Symposium: New Technologies and the Law in War and Peace

This week, we are hosting another book symposium on Opinio Juris. This time, we feature a discussion of William Boothby’s new book, New Technologies and the Law in War and Peace, published by Cambridge University Press. In addition to comments from William himself, we have the honor to hear from a list of renowned scholars and practitioners: Kobi Leins, Robert McLaughlin, Melissa de Zwart, Alejandro Chehtman, Rain Liivoja, Markus Wagner, Cassandra Steer, Rasha Abdul Rahim and Opinio Juris’ own Emeritus contributor, Chris Borgen.

From the publisher:

Policymakers, legislators, scientists, thinkers, military strategists, academics, and all those interested in understanding the future want to know how twenty-first century scientific advance should be regulated in war and peace. This book tries to provide some of the answers.

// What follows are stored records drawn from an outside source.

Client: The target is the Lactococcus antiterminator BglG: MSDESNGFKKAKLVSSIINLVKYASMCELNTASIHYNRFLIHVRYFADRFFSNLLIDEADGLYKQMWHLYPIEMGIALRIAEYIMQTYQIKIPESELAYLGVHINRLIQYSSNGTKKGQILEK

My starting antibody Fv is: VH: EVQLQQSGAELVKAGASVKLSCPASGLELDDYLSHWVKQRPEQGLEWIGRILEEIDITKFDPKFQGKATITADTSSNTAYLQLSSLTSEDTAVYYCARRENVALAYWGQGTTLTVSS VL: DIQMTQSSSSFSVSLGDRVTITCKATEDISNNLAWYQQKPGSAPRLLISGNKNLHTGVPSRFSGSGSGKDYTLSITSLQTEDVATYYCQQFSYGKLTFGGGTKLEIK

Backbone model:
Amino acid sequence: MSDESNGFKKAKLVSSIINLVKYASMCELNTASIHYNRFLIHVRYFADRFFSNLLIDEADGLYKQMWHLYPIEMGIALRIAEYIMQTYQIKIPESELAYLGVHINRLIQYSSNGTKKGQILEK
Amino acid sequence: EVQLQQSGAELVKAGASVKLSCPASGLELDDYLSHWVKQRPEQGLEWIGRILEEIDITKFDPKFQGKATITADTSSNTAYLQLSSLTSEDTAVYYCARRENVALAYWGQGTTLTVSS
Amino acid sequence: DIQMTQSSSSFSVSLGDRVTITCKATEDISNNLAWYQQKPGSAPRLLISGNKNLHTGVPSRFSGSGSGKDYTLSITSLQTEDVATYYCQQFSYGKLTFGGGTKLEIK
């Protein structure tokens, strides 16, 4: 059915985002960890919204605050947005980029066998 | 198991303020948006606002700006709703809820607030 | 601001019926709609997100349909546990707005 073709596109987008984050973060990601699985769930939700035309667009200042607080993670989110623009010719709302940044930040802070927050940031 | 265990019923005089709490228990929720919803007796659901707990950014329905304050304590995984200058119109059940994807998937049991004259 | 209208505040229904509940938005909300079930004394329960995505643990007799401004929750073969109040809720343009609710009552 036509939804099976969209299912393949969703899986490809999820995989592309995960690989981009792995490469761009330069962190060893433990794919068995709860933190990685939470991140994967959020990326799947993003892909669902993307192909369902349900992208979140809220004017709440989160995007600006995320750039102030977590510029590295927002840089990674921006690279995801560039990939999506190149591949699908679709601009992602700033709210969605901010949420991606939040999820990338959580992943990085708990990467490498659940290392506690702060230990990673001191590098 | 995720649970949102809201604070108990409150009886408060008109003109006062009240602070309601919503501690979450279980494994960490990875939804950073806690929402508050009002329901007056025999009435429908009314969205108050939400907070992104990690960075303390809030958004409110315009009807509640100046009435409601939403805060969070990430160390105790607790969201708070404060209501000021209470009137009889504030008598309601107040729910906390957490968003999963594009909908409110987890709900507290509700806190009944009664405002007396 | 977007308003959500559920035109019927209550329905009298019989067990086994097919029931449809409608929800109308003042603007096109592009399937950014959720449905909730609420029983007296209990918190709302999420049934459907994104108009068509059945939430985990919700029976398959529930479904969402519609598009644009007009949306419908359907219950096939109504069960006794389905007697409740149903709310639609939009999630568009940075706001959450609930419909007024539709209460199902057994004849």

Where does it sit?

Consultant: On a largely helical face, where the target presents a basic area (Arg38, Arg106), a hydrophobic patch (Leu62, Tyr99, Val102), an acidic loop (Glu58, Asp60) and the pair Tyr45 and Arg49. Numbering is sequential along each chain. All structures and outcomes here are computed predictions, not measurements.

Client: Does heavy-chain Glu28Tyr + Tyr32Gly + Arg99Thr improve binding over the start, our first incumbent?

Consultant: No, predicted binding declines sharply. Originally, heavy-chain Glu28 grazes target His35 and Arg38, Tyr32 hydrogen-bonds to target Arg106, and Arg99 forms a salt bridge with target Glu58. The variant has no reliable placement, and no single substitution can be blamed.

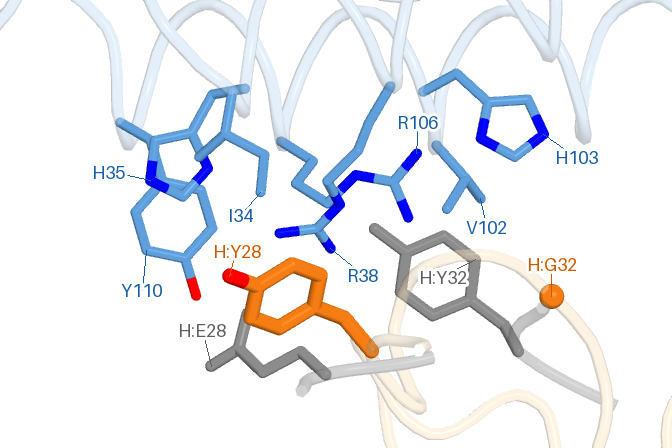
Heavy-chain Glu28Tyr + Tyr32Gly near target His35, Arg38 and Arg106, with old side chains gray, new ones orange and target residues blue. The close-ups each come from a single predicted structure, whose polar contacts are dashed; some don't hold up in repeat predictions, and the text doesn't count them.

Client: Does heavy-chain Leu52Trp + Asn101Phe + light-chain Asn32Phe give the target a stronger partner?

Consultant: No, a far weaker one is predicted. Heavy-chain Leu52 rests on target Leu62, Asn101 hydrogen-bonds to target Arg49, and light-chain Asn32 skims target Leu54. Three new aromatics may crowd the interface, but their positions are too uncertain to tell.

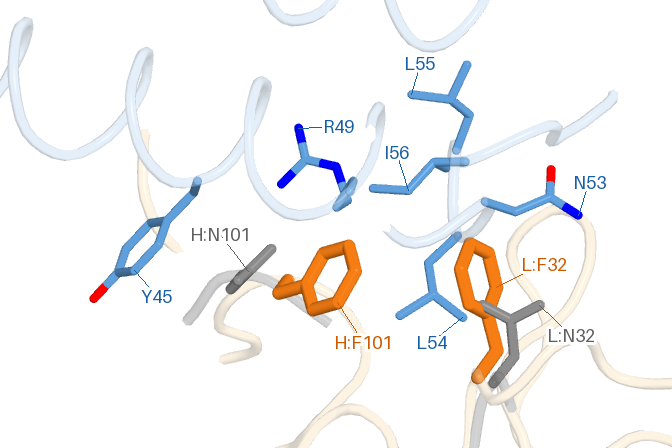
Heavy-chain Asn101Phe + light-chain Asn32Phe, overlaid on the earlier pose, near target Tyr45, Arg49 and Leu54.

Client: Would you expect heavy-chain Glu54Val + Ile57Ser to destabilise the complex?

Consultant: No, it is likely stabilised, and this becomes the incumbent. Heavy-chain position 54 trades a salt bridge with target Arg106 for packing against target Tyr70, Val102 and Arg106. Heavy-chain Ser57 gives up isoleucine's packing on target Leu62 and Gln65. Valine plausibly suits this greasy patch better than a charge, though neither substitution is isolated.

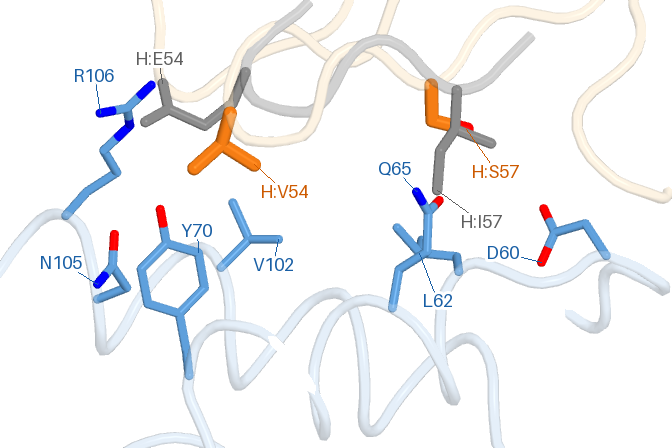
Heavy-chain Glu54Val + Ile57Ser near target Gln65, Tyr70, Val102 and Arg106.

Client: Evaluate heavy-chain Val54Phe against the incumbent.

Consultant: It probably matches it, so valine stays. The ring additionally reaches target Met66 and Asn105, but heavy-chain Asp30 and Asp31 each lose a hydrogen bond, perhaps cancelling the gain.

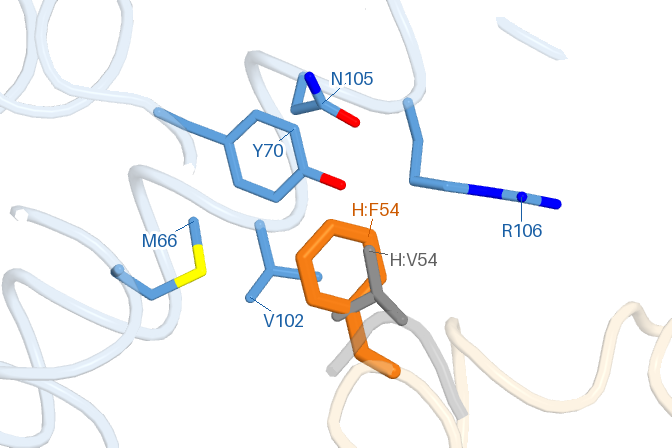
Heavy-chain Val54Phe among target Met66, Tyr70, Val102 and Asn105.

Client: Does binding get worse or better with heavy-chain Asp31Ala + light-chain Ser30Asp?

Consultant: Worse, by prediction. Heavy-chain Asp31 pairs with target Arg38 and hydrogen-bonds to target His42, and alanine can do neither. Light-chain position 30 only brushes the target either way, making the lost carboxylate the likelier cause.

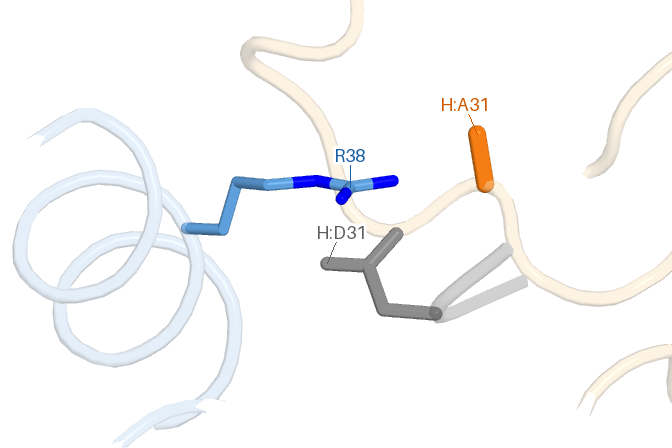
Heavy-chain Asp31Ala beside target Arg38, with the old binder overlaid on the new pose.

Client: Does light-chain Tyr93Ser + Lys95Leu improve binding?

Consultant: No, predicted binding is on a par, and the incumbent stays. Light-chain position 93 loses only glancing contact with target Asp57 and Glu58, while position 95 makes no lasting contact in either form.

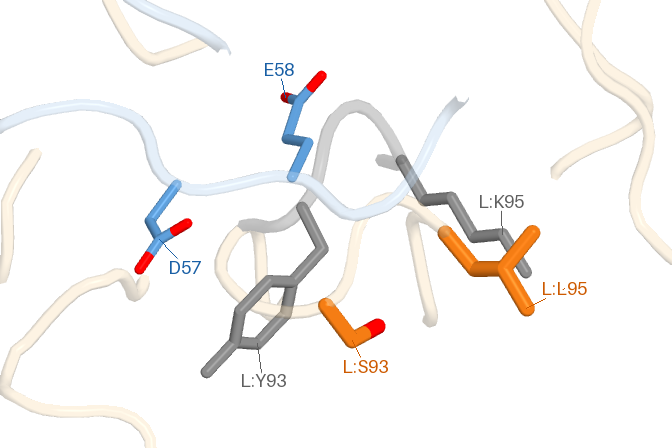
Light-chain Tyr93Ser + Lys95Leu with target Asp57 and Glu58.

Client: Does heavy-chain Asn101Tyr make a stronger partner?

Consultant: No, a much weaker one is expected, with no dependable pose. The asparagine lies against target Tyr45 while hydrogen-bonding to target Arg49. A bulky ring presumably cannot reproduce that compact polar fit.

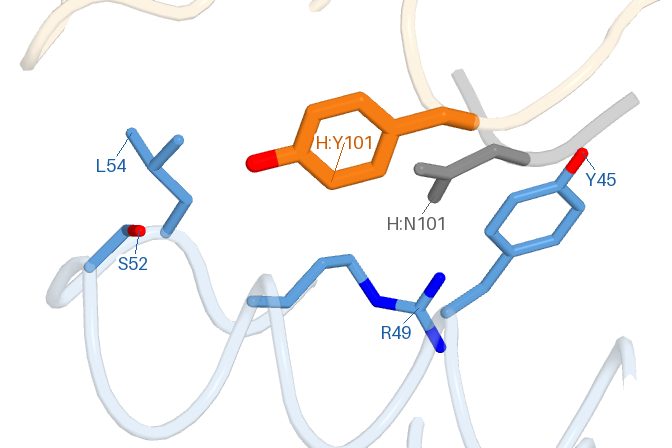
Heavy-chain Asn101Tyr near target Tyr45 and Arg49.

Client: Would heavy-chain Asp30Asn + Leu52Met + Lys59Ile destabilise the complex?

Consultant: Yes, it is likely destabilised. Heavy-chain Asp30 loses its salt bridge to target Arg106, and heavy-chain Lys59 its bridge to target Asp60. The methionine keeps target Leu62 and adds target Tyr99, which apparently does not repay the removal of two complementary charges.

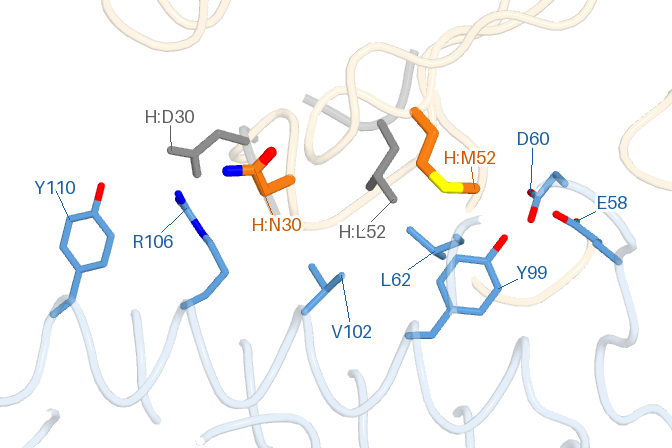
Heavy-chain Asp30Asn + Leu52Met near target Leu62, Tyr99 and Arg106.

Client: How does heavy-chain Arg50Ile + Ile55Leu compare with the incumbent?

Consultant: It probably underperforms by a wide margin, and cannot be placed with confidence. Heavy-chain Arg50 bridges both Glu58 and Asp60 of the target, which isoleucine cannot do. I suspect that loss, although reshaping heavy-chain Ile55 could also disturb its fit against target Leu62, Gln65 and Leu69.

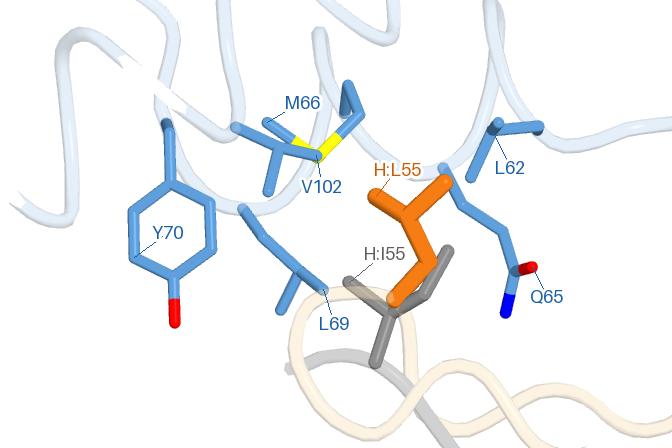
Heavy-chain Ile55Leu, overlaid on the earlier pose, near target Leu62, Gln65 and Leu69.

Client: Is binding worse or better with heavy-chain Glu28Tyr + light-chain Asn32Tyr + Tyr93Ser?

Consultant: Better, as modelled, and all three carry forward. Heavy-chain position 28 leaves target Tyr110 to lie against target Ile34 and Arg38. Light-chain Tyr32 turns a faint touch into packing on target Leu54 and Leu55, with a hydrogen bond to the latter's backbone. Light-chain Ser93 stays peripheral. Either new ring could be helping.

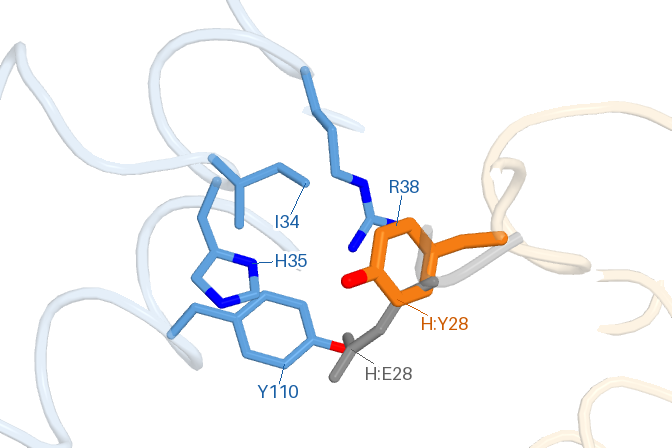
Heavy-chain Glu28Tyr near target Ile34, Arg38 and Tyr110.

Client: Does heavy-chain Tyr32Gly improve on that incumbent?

Part I summarises some important elements of the relevant law. In Part II, individual chapters are devoted to cyber capabilities, highly automated and autonomous systems, human enhancement technologies, human degradation techniques, the regulation of nanomaterials, novel naval technologies, outer space, synthetic brain technologies beyond artificial intelligence, and biometrics. The final part of the book notes important synergies that emerge between the different technologies and legal provisions, existing and proposed, assesses notions of convergence and of composition in international law, and provides some concluding remarks. The new technologies, their uses, and their regulation in war and peace are presented to the reader who is invited to draw conclusions.

We look forward to the conversation!